Une démarche environnementale affirmée
Le projet accorde une attention particulière à la préservation des milieux naturels existants, notamment à la protection de l’Helianthemum recensé sur le site. La gestion des eaux pluviales constitue un élément structurant du projet paysager : les eaux sont stockées ou infiltrées directement sur la parcelle grâce à des noues paysagères, des bassins d’infiltration et des toitures végétalisées.
Le parking, en evergreen, est intégré à un dispositif de récupération et de traitement des eaux de ruissellement permettant de filtrer les résidus d’hydrocarbures. Les eaux récupérées sur les toitures sont réutilisées pour l’arrosage des espaces verts et le lavage des véhicules.

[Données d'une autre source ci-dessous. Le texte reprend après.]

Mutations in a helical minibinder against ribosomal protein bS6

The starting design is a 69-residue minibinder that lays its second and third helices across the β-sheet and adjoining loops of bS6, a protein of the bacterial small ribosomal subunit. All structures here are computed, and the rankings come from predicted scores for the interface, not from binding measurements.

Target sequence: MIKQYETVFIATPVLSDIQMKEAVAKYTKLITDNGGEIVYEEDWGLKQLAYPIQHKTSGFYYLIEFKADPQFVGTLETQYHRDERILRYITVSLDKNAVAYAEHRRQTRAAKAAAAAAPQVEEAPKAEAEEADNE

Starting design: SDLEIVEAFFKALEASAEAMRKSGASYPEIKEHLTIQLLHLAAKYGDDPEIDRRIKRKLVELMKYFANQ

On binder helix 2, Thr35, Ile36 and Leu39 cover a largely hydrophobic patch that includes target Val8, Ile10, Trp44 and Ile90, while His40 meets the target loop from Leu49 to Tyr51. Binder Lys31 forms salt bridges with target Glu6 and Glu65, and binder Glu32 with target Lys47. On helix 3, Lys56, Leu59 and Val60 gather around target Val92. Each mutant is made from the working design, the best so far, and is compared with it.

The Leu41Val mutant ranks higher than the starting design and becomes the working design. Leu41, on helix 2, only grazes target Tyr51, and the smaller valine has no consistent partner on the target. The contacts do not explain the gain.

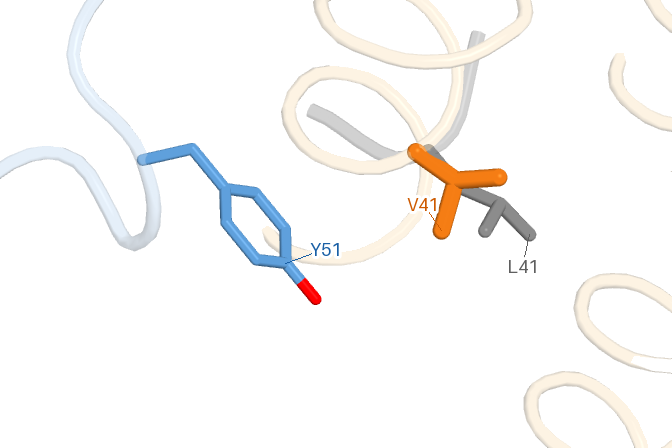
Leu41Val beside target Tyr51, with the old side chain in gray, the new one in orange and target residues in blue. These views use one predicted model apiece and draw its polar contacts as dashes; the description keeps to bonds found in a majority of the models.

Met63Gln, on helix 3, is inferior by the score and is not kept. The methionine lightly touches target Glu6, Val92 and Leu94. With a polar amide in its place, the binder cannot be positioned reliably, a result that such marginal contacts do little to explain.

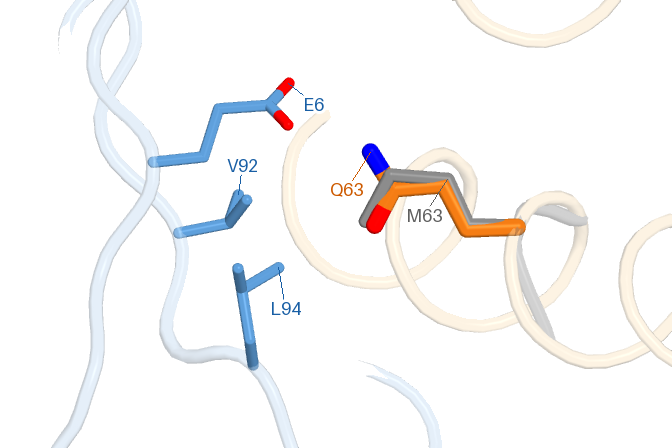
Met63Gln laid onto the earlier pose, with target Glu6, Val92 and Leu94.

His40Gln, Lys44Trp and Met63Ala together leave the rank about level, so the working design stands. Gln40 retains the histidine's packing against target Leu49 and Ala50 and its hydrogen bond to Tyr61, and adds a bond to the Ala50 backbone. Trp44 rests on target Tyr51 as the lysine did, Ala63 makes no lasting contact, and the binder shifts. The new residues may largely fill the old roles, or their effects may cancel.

La gestion différenciée des espaces paysagers privilégie des plantations adaptées au climat local, limitant les besoins en arrosage et en entretien, afin d’assurer la pérennité du projet et la maîtrise des coûts à long terme.
Le jardin filtrant, espace de transition
Situé au cœur du dispositif de gestion des eaux, le jardin filtrant constitue un espace d’articulation entre le bâtiment et le paysage. Véritable couloir végétal, il accompagne l’usager depuis le parking vers le bois habité en arrière-plan. Le végétal y joue un rôle de filtre visuel, de régulateur microclimatique et de support à l’appropriation des lieux, favorisant les échanges et la convivialité.
Le bois habité, toile de fond du projet
En fond de parcelle, le projet conserve une bande boisée conforme aux prescriptions environnementales, renforcée par des plantations ponctuelles évoquant les équilibres naturels de l’écosystème forestier. Cette trame verte ceinture le centre de secours et crée une continuité paysagère avec le bois de Changé. Les sols sont traités en gazon fleuri ras, garantissant une ambiance naturelle, une richesse floristique et un entretien extensif, sans arrosage et avec peu de tontes.